Он снова растопил щепочницу и вскипятил кофейник с водой, достал специальную кружку, отведенную для гостей. Налил черной заварки, которая, и правда, еще была теплая, кипятку и кинул на тарелку разломанный батончик, чтоб чай не был без прикуски.
Проныра аккуратно, трясущимися красными руками принял от Шерифа горячую кружку парующую ароматом хвои и трав и благодарно закивал головой. Шериф сел на стул у стола и попивая свой, уже остывший чай, разглядывал мелкого мужичонку. Это был ритуал, который нарушать никто из них не хотел. Обоих это устраивало. Шериф знал, что мелкий пакостник, расскажет что-то ценное, а Проныра был уверен, что ему зачтется при случайном раскрытии его делишек. Человечка мелко-мелко трясло, голова дергалась, но он выдул кружку кипятку и не пролил ни капельки, взяв из вежливости несколько кусочков батончика.
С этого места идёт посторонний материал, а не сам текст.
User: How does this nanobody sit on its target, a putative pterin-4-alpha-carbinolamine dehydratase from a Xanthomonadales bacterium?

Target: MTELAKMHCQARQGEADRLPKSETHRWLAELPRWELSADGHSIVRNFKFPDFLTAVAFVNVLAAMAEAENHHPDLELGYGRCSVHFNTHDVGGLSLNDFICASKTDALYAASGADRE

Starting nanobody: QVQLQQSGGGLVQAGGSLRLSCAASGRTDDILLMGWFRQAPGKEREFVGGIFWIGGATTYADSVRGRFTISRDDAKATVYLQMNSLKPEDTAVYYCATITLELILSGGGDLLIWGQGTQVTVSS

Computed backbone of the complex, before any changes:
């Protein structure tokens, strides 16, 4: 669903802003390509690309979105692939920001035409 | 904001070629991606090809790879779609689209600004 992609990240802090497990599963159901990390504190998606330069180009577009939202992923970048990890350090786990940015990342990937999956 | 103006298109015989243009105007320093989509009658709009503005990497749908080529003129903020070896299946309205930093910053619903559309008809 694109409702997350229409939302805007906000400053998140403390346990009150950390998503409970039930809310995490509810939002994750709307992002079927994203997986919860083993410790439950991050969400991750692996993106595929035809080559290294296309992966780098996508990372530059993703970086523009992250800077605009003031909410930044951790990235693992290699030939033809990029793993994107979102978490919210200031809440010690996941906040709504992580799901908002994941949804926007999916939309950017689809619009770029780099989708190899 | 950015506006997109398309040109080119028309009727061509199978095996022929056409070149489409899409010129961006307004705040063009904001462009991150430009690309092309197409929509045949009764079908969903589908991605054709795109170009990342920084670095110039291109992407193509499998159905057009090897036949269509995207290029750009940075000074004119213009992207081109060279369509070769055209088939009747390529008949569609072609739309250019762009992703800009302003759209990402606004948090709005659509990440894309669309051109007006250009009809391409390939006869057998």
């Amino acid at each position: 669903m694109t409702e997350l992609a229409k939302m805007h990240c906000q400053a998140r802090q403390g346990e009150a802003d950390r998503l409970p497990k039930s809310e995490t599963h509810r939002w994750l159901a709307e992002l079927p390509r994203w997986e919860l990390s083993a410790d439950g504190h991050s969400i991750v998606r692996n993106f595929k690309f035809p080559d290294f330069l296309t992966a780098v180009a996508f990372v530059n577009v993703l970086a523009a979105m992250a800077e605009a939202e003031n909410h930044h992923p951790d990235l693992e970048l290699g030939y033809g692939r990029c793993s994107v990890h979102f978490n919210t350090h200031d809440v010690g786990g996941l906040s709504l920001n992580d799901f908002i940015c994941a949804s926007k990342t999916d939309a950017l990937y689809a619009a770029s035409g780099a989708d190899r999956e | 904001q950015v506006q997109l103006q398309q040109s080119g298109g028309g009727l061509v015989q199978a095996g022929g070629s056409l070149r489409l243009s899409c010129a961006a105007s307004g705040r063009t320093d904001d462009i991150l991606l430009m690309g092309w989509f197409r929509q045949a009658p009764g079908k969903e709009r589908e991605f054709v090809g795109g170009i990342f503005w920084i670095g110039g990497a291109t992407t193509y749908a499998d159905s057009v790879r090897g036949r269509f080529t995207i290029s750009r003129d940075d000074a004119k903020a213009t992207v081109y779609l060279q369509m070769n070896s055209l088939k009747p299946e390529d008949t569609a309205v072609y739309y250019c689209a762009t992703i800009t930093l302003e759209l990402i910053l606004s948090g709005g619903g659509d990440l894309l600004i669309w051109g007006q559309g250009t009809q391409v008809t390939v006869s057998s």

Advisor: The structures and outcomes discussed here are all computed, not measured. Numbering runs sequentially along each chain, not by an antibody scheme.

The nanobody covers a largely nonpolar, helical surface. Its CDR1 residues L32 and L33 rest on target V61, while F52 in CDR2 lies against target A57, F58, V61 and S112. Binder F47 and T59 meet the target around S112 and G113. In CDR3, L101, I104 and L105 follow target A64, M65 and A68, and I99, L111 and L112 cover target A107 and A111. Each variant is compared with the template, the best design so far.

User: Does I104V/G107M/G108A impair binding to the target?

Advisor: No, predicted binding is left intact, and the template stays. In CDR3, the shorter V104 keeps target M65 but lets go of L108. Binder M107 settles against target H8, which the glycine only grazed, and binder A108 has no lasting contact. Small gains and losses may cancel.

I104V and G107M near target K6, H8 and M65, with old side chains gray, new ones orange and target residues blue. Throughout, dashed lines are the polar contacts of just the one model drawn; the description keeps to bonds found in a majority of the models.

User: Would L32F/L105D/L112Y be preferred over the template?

Он их терпеть не мог, как и Шериф, а питался получше Президента, постоянно шныряя среди людей и попрошайничая всякие вкусности за оказанные услуги.
— Погодка нынче стоит нетерпимая, — начал Проныра беседу издалека, после того как поставил пустую кружку на столик из патронного ящика, — многие головой маются, аж воют. Так некоторым нехорошо, что ночью по улице шастают.
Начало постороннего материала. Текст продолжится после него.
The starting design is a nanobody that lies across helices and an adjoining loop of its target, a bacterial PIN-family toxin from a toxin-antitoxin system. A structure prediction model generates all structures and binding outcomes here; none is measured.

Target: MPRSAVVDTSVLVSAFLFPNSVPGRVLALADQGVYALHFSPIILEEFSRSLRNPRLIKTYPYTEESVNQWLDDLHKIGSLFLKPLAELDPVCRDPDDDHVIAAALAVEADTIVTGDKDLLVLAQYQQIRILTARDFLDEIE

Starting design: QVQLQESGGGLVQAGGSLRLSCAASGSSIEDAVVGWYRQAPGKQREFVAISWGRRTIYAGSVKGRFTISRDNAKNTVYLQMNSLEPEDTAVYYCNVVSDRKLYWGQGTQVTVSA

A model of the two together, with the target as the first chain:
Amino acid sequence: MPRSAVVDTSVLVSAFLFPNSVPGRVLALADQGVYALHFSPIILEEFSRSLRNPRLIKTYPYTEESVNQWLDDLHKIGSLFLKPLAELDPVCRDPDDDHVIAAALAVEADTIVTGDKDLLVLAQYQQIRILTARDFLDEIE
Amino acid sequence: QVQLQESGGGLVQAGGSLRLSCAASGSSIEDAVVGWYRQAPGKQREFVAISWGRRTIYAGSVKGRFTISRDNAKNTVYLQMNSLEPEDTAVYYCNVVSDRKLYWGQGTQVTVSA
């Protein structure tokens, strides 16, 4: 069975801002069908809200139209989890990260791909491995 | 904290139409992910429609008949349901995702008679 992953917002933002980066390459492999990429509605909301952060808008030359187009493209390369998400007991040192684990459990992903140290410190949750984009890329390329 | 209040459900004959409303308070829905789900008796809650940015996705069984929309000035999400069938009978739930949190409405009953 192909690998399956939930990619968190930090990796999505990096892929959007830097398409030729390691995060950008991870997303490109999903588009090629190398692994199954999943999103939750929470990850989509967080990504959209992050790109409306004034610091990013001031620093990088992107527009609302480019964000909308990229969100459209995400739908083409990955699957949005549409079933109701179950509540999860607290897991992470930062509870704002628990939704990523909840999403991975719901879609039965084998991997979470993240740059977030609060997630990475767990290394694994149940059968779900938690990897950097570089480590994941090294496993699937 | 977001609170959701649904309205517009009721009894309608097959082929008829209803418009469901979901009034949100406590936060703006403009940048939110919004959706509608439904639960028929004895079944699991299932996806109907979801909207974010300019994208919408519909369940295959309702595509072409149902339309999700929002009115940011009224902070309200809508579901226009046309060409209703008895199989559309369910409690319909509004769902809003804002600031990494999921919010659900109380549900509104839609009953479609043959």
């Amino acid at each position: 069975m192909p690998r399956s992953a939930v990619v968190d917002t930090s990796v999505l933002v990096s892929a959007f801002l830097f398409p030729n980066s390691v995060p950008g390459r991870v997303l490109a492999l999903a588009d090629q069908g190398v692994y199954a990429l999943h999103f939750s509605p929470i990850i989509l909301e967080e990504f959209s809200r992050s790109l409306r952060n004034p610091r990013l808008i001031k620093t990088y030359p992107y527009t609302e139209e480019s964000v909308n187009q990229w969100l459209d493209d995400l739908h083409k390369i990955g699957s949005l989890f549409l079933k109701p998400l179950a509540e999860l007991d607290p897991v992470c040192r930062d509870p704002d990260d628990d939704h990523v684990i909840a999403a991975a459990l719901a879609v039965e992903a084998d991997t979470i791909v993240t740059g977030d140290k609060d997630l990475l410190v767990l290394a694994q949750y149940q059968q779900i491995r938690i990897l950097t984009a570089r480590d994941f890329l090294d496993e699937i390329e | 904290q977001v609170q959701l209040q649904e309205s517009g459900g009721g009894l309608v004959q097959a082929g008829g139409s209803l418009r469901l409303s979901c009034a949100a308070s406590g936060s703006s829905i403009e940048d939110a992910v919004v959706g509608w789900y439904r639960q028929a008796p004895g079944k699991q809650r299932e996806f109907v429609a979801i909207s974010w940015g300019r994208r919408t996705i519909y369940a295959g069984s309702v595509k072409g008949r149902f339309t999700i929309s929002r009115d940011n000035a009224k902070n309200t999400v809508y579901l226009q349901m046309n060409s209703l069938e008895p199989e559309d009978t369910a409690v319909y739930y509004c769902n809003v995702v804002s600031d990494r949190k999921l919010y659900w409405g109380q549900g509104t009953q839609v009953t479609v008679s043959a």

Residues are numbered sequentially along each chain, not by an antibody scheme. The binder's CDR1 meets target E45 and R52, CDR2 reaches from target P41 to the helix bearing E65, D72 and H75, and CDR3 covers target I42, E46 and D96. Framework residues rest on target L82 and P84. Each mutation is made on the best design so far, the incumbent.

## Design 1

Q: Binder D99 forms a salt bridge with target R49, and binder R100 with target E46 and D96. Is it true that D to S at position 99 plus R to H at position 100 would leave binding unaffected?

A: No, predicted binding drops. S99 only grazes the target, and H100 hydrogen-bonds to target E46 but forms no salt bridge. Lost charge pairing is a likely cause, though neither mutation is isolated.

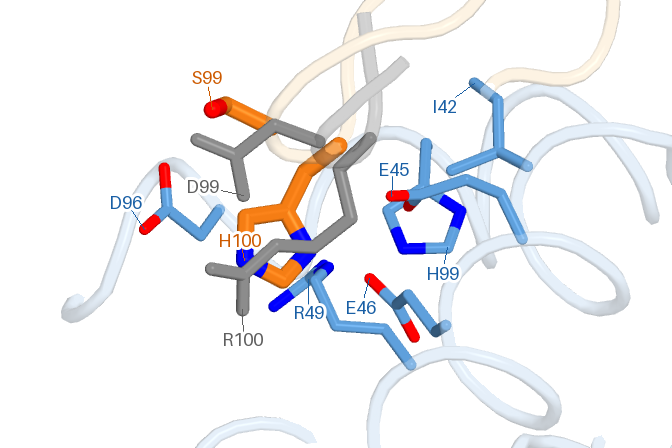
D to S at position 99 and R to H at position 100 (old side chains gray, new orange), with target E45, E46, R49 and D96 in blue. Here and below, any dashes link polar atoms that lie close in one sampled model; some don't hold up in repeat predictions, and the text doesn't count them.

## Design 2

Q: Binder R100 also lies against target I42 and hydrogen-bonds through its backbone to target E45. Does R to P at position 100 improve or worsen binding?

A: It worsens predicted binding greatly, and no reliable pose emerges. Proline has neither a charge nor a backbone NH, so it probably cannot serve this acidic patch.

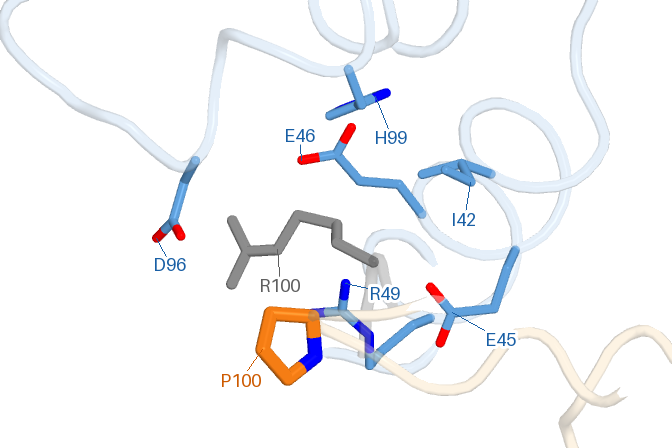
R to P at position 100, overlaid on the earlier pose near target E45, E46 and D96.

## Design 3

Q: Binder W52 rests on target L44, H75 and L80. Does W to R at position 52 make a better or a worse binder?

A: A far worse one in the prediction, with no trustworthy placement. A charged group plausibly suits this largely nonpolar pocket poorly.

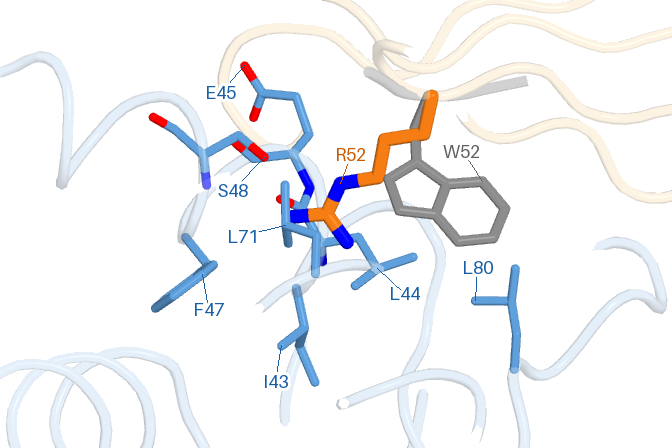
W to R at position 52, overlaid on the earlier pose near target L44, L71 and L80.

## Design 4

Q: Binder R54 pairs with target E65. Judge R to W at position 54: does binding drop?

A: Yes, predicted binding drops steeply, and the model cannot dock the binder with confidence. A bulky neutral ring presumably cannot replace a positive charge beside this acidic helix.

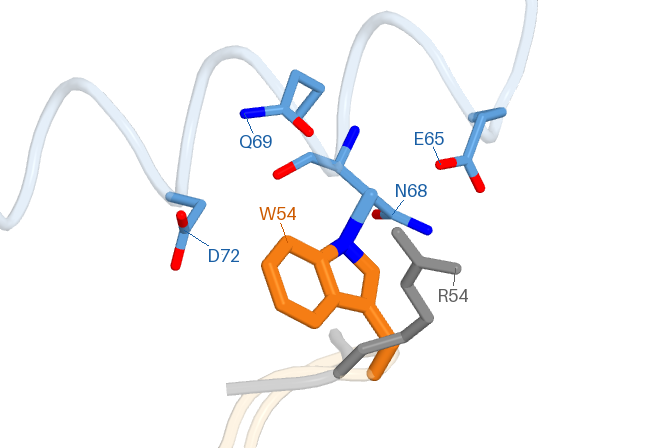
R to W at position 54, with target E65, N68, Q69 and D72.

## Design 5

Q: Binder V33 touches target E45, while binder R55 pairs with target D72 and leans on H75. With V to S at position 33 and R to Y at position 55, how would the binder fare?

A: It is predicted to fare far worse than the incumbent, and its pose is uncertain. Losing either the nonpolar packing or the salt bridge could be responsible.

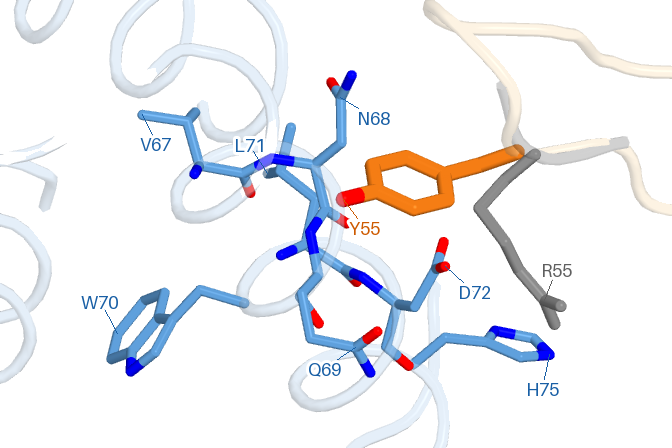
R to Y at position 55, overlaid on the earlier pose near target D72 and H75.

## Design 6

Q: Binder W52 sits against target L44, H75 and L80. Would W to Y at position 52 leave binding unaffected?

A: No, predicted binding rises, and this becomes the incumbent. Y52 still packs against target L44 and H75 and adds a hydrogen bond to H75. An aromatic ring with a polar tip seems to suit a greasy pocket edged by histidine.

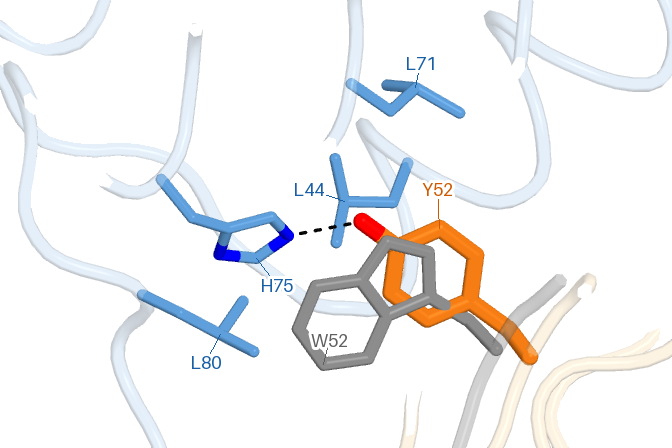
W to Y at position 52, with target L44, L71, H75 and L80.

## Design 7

Шериф молчал. Это тоже был ритуал. Проныра не «стучал» на других, он вел светскую беседу с подвернувшимся собеседником за чашкой чая. Совесть была чиста, вопросов ему не задавали, а Шериф, вроде как, и не на работе сейчас. В древние времена примерно также функционировали священники со своей липовой тайной исповеди.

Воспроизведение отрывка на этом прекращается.